(Items listed in a dataset)

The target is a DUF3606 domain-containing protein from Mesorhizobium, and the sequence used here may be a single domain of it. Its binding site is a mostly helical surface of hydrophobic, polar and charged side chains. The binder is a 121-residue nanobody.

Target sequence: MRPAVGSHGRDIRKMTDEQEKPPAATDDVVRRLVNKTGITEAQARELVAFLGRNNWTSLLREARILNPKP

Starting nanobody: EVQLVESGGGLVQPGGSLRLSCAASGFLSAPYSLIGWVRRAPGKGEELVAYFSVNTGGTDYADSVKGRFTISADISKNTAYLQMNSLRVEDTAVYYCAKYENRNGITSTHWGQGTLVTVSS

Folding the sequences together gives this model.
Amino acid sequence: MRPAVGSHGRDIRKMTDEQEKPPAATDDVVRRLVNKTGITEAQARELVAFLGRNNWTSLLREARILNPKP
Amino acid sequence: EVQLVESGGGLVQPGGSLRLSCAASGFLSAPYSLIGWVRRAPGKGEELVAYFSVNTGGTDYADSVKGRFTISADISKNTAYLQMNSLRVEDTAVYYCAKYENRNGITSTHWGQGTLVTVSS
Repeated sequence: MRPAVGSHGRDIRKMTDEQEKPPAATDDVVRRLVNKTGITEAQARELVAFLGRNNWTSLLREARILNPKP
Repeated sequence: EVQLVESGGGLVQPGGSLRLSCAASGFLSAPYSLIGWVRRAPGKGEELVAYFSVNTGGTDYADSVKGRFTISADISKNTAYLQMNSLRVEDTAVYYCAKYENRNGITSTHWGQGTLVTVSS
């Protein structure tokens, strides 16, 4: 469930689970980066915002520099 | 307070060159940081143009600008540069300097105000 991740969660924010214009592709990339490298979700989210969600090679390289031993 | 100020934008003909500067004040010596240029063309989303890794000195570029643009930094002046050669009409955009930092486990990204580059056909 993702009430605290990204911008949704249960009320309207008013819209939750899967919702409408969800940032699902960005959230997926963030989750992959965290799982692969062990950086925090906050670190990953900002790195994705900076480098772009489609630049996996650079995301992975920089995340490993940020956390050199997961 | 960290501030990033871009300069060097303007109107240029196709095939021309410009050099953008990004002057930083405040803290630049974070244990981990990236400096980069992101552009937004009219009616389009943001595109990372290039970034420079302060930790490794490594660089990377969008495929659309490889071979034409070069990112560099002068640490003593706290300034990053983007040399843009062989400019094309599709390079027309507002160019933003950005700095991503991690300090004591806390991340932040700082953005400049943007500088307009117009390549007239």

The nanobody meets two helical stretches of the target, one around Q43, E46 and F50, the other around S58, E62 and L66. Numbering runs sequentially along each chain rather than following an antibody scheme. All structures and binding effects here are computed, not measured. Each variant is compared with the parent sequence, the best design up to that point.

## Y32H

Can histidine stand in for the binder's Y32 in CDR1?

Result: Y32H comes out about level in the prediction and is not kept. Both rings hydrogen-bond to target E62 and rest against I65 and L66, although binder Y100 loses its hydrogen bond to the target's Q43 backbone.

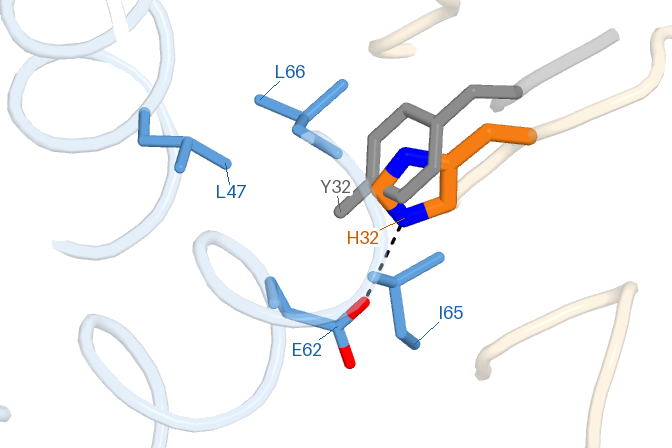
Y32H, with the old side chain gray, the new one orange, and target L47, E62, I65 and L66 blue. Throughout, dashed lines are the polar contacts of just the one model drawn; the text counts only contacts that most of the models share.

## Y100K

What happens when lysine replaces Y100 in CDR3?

▶ Problem details: Without the pictures, return all the entries above exactly as they stand.

▶ Solution to the problem:
The target is a DUF3606 domain-containing protein from Mesorhizobium, and the sequence used here may be a single domain of it. Its binding site is a mostly helical surface of hydrophobic, polar and charged side chains. The binder is a 121-residue nanobody.

Target sequence: MRPAVGSHGRDIRKMTDEQEKPPAATDDVVRRLVNKTGITEAQARELVAFLGRNNWTSLLREARILNPKP

Starting nanobody: EVQLVESGGGLVQPGGSLRLSCAASGFLSAPYSLIGWVRRAPGKGEELVAYFSVNTGGTDYADSVKGRFTISADISKNTAYLQMNSLRVEDTAVYYCAKYENRNGITSTHWGQGTLVTVSS

Folding the sequences together gives this model.
Amino acid sequence: MRPAVGSHGRDIRKMTDEQEKPPAATDDVVRRLVNKTGITEAQARELVAFLGRNNWTSLLREARILNPKP
Amino acid sequence: EVQLVESGGGLVQPGGSLRLSCAASGFLSAPYSLIGWVRRAPGKGEELVAYFSVNTGGTDYADSVKGRFTISADISKNTAYLQMNSLRVEDTAVYYCAKYENRNGITSTHWGQGTLVTVSS
Repeated sequence: MRPAVGSHGRDIRKMTDEQEKPPAATDDVVRRLVNKTGITEAQARELVAFLGRNNWTSLLREARILNPKP
Repeated sequence: EVQLVESGGGLVQPGGSLRLSCAASGFLSAPYSLIGWVRRAPGKGEELVAYFSVNTGGTDYADSVKGRFTISADISKNTAYLQMNSLRVEDTAVYYCAKYENRNGITSTHWGQGTLVTVSS
């Protein structure tokens, strides 16, 4: 469930689970980066915002520099 | 307070060159940081143009600008540069300097105000 991740969660924010214009592709990339490298979700989210969600090679390289031993 | 100020934008003909500067004040010596240029063309989303890794000195570029643009930094002046050669009409955009930092486990990204580059056909 993702009430605290990204911008949704249960009320309207008013819209939750899967919702409408969800940032699902960005959230997926963030989750992959965290799982692969062990950086925090906050670190990953900002790195994705900076480098772009489609630049996996650079995301992975920089995340490993940020956390050199997961 | 960290501030990033871009300069060097303007109107240029196709095939021309410009050099953008990004002057930083405040803290630049974070244990981990990236400096980069992101552009937004009219009616389009943001595109990372290039970034420079302060930790490794490594660089990377969008495929659309490889071979034409070069990112560099002068640490003593706290300034990053983007040399843009062989400019094309599709390079027309507002160019933003950005700095991503991690300090004591806390991340932040700082953005400049943007500088307009117009390549007239």

The nanobody meets two helical stretches of the target, one around Q43, E46 and F50, the other around S58, E62 and L66. Numbering runs sequentially along each chain rather than following an antibody scheme. All structures and binding effects here are computed, not measured. Each variant is compared with the parent sequence, the best design up to that point.

## Y32H

Can histidine stand in for the binder's Y32 in CDR1?

Result: Y32H comes out about level in the prediction and is not kept. Both rings hydrogen-bond to target E62 and rest against I65 and L66, although binder Y100 loses its hydrogen bond to the target's Q43 backbone.

Y32H, with the old side chain gray, the new one orange, and target L47, E62, I65 and L66 blue. Throughout, dashed lines are the polar contacts of just the one model drawn; the text counts only contacts that most of the models share.

## Y100K

What happens when lysine replaces Y100 in CDR3?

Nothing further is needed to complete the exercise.